About this task —
Show all lines of the entries in which the word "position" is found.

[Records drawn from a dataset]
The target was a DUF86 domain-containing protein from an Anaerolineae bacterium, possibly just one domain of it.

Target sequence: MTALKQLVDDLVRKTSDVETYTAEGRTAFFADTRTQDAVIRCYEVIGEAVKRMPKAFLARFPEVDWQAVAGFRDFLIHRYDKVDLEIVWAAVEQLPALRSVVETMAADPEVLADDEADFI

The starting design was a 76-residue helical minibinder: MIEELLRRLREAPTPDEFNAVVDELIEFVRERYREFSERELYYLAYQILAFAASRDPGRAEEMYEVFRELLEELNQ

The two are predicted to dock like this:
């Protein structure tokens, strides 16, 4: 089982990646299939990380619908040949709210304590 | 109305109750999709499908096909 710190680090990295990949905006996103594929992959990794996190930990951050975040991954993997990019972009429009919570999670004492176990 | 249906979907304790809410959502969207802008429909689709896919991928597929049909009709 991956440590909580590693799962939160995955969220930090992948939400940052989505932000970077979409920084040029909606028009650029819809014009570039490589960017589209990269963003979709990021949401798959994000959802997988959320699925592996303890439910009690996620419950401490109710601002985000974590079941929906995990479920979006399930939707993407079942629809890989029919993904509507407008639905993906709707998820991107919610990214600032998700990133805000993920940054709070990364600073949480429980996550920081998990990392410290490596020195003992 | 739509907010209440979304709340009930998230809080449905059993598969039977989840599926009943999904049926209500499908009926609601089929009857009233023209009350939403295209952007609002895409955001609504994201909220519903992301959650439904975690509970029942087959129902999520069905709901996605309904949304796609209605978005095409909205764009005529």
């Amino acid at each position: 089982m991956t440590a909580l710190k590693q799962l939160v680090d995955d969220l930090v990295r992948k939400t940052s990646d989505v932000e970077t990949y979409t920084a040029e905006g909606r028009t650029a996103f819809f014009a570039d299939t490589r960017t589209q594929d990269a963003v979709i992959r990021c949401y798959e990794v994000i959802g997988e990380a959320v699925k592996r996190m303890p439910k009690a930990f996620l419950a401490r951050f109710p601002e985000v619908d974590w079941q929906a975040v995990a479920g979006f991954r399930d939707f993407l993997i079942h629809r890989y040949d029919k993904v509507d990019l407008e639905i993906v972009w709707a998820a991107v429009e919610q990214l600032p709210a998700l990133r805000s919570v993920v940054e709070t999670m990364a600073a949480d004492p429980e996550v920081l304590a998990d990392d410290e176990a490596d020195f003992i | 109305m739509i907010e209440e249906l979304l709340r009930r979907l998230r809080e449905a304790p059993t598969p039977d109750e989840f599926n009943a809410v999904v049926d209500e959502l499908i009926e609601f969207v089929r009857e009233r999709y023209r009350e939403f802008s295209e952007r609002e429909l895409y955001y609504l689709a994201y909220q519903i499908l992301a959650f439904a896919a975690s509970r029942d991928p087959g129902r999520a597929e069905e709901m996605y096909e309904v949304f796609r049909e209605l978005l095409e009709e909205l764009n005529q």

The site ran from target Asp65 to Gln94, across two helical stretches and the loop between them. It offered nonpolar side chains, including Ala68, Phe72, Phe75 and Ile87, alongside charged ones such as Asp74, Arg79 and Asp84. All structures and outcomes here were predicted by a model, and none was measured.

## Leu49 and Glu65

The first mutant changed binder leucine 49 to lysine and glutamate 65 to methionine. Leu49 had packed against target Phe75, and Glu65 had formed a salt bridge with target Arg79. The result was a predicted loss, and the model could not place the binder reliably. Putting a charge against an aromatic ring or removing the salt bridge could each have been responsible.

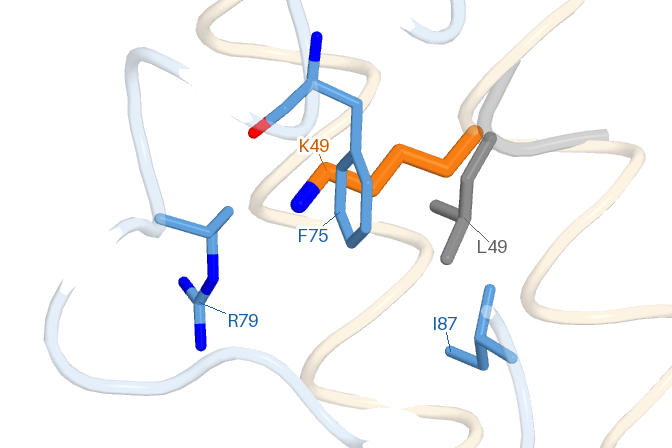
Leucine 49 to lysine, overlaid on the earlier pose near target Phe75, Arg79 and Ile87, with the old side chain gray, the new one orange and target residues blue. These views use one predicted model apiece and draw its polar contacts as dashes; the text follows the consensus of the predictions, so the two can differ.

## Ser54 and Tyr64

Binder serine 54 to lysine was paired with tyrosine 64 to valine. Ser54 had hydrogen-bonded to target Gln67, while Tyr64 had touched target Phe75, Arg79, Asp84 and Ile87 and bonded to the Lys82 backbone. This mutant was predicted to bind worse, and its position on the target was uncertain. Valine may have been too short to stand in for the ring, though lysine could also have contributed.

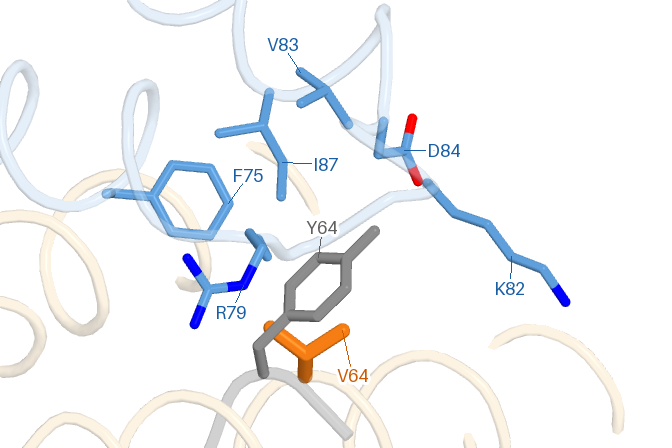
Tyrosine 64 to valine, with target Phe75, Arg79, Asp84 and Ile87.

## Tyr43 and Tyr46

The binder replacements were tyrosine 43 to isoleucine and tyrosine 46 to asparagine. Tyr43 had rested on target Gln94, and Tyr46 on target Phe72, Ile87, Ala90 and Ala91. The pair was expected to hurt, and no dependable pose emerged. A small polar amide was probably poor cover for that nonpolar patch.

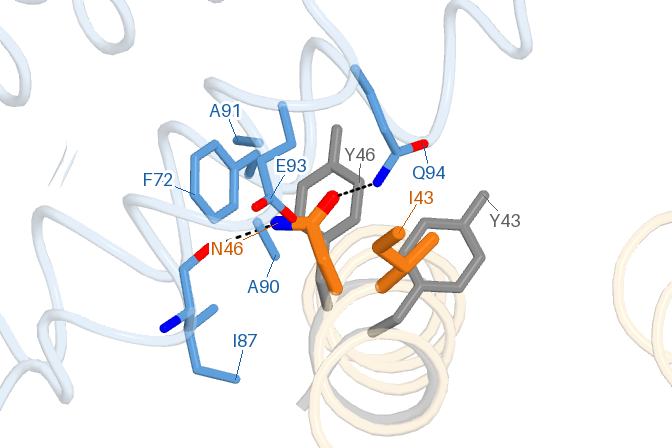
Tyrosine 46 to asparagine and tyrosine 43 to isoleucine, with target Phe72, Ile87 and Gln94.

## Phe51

Problem solution —
């Amino acid at each position: 089982m991956t440590a909580l710190k590693q799962l939160v680090d995955d969220l930090v990295r992948k939400t940052s990646d989505v932000e970077t990949y979409t920084a040029e905006g909606r028009t650029a996103f819809f014009a570039d299939t490589r960017t589209q594929d990269a963003v979709i992959r990021c949401y798959e990794v994000i959802g997988e990380a959320v699925k592996r996190m303890p439910k009690a930990f996620l419950a401490r951050f109710p601002e985000v619908d974590w079941q929906a975040v995990a479920g979006f991954r399930d939707f993407l993997i079942h629809r890989y040949d029919k993904v509507d990019l407008e639905i993906v972009w709707a998820a991107v429009e919610q990214l600032p709210a998700l990133r805000s919570v993920v940054e709070t999670m990364a600073a949480d004492p429980e996550v920081l304590a998990d990392d410290e176990a490596d020195f003992i | 109305m739509i907010e209440e249906l979304l709340r009930r979907l998230r809080e449905a304790p059993t598969p039977d109750e989840f599926n009943a809410v999904v049926d209500e959502l499908i009926e609601f969207v089929r009857e009233r999709y023209r009350e939403f802008s295209e952007r609002e429909l895409y955001y609504l689709a994201y909220q519903i499908l992301a959650f439904a896919a975690s509970r029942d991928p087959g129902r999520a597929e069905e709901m996605y096909e309904v949304f796609r049909e209605l978005l095409e009709e909205l764009n005529q």
Binder serine 54 to lysine was paired with tyrosine 64 to valine. Ser54 had hydrogen-bonded to target Gln67, while Tyr64 had touched target Phe75, Arg79, Asp84 and Ile87 and bonded to the Lys82 backbone. This mutant was predicted to bind worse, and its position on the target was uncertain. Valine may have been too short to stand in for the ring, though lysine could also have contributed.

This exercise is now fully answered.